The squared L2 norm, often referred to as L2 regularization or weight decay, is preferred over the non-squared L2 norm (sometimes referred to as the L2 norm) for regularizing neural networks and other machine learning models for several reasons:
Mathematical Convenience: The squared L2 norm has a simple mathematical form that makes it easier to work with during optimization. When you compute gradients for weight updates, the gradient of the squared L2 norm with respect to a weight vector is just a linear multiple of the weight vector itself. This leads to straightforward weight update rules and efficient optimization.
Smoothing Effect: Squaring the L2 norm amplifies the effect of larger weight values while penalizing smaller weights. This has the practical effect of encouraging the model to distribute the error evenly among its parameters.

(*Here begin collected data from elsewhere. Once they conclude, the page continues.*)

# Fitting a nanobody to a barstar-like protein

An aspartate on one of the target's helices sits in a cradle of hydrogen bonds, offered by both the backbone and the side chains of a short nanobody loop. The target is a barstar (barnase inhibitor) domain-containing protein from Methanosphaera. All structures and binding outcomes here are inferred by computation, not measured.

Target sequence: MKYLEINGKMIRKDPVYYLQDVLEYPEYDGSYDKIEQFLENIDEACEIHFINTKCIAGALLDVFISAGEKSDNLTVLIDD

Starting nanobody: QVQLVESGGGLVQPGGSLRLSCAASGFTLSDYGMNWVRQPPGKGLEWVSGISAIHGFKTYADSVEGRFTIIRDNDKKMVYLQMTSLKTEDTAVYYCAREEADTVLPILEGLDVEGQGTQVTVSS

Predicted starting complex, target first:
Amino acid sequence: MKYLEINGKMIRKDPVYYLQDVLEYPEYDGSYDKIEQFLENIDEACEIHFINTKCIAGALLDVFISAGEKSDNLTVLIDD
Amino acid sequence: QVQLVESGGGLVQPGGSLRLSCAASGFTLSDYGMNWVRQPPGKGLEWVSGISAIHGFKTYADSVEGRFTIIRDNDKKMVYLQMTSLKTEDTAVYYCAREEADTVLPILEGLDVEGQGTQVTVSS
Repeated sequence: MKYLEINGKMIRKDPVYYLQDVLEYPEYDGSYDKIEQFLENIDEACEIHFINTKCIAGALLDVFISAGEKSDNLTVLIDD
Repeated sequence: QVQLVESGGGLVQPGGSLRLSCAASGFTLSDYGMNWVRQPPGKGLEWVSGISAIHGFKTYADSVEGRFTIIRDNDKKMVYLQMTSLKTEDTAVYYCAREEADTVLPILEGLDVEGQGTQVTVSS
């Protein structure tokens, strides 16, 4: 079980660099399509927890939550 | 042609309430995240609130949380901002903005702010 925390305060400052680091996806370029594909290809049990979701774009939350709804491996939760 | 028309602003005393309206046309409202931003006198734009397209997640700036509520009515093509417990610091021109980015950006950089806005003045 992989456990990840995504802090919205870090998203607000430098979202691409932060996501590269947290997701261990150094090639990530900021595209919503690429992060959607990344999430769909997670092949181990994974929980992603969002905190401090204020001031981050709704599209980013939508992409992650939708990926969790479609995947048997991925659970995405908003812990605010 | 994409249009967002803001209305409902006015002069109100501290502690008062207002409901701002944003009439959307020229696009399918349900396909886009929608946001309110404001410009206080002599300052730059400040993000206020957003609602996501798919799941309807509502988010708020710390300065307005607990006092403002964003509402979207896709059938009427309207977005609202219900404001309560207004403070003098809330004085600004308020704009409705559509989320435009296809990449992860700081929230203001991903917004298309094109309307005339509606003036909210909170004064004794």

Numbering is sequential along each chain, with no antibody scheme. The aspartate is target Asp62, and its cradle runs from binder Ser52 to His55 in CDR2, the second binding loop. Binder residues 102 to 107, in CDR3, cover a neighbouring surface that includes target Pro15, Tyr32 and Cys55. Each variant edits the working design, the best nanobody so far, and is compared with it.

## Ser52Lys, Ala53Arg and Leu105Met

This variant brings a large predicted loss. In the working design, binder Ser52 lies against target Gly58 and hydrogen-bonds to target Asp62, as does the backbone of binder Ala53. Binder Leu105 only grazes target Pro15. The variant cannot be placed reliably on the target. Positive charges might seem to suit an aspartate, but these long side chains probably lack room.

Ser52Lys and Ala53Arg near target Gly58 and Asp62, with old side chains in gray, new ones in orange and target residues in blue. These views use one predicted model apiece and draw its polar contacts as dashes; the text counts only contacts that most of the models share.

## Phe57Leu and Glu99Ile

It helps prevent the model from becoming too reliant on a few large weights, which can lead to overfitting.
Stronger Regularization: The squared L2 norm provides stronger regularization compared to the non-squared L2 norm. By squaring the weights, it penalizes large weights more severely. This results in a stronger push toward smaller weight values, reducing the risk of overfitting.

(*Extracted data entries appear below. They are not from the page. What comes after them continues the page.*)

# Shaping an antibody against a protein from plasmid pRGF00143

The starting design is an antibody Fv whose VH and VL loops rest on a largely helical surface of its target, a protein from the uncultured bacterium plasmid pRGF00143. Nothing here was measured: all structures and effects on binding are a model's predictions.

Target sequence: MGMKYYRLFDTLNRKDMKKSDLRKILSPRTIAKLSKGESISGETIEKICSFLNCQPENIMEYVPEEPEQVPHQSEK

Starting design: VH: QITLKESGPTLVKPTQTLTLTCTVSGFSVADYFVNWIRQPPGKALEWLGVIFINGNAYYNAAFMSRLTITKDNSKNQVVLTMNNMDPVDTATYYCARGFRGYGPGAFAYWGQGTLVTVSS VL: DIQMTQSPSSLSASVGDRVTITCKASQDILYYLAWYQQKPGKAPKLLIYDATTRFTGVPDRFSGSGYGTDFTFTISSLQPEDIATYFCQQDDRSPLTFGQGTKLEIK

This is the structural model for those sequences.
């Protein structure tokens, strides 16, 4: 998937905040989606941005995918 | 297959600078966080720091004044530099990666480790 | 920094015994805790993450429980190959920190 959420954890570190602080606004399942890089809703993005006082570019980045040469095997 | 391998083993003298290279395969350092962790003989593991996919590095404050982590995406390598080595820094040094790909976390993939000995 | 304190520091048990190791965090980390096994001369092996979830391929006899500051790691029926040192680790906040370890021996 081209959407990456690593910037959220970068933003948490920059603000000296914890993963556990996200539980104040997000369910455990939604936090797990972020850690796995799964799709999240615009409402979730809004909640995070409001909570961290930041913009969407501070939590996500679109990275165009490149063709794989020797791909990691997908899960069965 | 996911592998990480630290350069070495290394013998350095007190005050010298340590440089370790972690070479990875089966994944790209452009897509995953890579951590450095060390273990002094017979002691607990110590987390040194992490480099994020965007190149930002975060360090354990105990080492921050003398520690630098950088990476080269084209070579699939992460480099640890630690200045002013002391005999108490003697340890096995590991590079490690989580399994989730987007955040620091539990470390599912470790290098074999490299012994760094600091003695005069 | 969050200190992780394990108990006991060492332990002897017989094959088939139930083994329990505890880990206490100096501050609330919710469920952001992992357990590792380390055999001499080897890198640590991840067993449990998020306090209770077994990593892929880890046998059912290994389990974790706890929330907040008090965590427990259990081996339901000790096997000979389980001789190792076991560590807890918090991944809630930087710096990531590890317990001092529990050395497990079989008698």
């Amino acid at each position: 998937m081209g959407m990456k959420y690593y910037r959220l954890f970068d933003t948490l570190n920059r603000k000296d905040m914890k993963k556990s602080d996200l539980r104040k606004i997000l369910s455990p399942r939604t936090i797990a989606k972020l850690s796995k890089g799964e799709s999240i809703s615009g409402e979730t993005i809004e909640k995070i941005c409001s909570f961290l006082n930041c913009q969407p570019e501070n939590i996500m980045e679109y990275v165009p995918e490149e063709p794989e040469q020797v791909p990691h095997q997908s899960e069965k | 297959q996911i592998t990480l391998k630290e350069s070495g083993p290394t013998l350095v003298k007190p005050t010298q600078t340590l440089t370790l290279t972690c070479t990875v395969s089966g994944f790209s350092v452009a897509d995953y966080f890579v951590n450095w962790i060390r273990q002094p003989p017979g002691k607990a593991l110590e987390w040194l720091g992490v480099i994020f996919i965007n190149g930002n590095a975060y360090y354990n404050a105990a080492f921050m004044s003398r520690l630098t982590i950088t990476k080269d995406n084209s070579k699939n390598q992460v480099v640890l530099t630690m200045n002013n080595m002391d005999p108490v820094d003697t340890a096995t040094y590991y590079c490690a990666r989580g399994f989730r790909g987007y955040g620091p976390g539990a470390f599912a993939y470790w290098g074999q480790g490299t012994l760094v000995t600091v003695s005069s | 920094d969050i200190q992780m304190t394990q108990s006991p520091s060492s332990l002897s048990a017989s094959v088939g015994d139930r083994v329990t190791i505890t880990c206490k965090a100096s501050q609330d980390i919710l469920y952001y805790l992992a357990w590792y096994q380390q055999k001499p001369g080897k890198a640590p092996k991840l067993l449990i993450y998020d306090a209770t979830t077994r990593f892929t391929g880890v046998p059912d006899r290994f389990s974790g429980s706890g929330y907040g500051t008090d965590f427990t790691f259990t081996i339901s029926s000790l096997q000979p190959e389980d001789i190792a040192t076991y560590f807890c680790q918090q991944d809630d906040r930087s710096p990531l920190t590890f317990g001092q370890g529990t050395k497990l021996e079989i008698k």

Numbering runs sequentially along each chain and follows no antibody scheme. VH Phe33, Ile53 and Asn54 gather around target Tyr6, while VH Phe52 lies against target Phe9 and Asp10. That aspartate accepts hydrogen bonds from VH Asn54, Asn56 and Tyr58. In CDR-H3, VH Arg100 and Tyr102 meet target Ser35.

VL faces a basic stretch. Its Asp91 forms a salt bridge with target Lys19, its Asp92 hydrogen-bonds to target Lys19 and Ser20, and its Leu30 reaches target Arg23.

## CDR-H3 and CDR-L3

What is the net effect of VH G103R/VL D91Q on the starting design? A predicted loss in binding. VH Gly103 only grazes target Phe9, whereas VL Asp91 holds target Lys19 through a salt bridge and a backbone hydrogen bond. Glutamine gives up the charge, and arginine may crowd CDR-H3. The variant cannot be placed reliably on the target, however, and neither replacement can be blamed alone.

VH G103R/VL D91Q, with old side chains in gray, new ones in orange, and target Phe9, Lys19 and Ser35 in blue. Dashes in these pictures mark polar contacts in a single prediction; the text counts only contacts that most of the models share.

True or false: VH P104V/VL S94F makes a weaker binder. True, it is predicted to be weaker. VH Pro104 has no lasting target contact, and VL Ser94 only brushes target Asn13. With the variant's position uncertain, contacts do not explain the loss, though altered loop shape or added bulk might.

Convex Loss Function: The squared L2 norm regularization term, when added to a convex loss function, creates a convex regularized loss function. Convex optimization problems have desirable properties, such as having a unique global minimum. This can make the optimization process more stable and predictable.
Consistency with Weight Initialization: Many weight initialization techniques, such as Xavier/Glorot initialization and He initialization, are designed with squared L2 norm regularization in mind. The squared L2 norm encourages weight values to be close to zero, which aligns with the principles behind these initialization methods.

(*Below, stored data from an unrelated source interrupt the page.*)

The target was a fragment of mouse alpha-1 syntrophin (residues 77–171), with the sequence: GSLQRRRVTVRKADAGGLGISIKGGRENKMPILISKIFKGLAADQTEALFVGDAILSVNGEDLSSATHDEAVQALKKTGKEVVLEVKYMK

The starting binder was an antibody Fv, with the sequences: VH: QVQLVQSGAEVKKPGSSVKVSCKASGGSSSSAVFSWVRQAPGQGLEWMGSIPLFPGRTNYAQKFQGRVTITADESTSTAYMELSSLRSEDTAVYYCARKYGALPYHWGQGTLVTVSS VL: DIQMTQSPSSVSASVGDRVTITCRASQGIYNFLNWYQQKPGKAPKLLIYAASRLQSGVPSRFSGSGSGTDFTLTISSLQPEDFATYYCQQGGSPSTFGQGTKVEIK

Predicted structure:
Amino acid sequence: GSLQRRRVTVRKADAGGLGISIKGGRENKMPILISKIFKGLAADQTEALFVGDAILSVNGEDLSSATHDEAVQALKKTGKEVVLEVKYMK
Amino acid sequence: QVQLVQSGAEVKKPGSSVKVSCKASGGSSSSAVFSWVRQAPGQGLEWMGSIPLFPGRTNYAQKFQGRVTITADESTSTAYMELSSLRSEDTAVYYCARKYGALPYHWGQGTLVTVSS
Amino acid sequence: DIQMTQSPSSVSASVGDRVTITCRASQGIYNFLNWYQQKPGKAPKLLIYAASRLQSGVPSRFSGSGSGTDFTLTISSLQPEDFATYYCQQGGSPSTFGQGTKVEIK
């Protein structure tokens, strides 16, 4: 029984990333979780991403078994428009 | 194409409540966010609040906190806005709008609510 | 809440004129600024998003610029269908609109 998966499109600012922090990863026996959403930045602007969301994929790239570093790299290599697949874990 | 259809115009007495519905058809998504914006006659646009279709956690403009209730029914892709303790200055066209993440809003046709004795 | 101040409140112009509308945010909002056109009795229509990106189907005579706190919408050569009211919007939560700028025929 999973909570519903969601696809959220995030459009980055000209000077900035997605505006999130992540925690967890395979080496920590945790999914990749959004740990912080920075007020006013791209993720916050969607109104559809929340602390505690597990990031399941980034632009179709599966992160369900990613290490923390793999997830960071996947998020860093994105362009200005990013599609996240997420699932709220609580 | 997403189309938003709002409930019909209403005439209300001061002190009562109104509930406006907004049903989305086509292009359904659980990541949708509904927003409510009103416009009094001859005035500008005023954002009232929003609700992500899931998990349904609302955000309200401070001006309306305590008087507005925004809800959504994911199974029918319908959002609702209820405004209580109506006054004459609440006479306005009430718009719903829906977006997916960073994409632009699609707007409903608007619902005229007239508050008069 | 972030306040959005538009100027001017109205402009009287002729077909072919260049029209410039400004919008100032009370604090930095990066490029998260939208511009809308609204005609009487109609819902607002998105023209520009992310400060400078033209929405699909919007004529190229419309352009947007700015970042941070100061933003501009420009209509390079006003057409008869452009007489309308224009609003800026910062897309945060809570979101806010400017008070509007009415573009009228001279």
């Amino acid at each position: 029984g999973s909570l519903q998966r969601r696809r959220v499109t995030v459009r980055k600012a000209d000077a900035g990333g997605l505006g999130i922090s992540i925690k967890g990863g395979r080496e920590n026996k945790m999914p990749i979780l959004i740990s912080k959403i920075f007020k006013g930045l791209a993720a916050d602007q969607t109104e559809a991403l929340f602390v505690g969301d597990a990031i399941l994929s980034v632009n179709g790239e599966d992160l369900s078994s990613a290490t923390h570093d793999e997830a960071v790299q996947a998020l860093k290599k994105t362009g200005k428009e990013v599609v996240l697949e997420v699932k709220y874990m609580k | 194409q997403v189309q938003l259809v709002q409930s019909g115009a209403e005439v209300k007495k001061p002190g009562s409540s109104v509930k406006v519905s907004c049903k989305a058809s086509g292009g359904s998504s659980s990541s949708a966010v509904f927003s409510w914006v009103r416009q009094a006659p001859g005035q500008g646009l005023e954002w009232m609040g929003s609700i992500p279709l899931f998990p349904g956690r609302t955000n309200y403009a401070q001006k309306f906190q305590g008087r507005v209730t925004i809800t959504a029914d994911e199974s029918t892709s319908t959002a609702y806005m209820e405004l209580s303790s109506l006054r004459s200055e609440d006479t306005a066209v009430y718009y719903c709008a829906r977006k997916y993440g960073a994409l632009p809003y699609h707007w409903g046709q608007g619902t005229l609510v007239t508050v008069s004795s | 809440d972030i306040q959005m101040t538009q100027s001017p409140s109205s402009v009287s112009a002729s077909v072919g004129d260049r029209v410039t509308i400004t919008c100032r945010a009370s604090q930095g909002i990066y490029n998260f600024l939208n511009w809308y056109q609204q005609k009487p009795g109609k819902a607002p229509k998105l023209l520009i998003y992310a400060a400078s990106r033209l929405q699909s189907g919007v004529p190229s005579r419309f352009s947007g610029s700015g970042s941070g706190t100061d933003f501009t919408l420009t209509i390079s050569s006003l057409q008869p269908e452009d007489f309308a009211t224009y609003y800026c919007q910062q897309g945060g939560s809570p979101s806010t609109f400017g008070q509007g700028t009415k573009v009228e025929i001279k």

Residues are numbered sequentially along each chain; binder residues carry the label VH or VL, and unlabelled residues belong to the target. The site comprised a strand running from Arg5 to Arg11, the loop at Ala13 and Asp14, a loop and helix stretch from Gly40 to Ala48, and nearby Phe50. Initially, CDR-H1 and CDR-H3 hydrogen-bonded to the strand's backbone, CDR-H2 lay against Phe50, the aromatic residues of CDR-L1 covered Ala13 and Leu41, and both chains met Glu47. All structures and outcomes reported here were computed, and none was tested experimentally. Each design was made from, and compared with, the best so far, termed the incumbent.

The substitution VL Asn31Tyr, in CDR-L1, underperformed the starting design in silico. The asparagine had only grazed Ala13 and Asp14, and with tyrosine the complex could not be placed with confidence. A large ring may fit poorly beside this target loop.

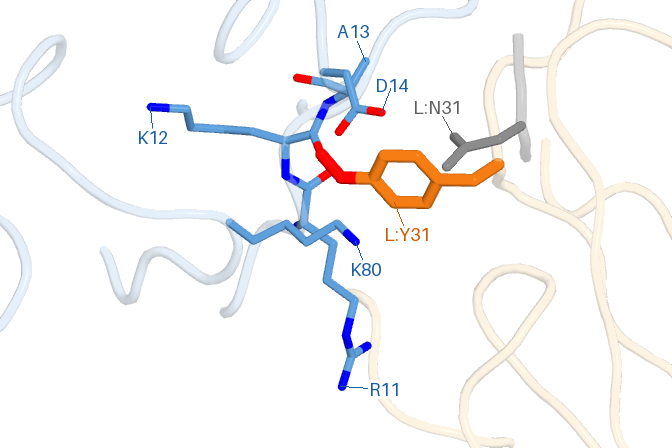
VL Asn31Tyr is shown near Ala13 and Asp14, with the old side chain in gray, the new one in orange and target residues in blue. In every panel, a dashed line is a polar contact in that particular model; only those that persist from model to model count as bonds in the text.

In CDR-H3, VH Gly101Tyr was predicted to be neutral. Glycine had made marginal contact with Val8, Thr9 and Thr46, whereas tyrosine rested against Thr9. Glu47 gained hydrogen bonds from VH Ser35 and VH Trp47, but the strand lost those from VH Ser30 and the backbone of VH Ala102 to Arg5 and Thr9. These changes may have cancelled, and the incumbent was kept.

Parameter Scaling Invariance: Squared L2 norm regularization is invariant to changes in the scale of the parameters. In other words, if you multiply all the weights by a constant, the effect of regularization remains the same, making it more robust to weight scaling.
Convergence Properties: Squared L2 norm regularization tends to encourage quicker convergence during training. It can help stabilize the training process and make it less sensitive to the choice of hyperparameters.
Overall, the squared L2 norm is a well-established and widely used form of regularization in deep learning and machine learning because of its mathematical properties, regularization strength, and the beneficial effects it has on training stability and generalization performance. It strikes a balance between encouraging small weight values and avoiding overfitting, making it a valuable tool for improving the performance of neural networks.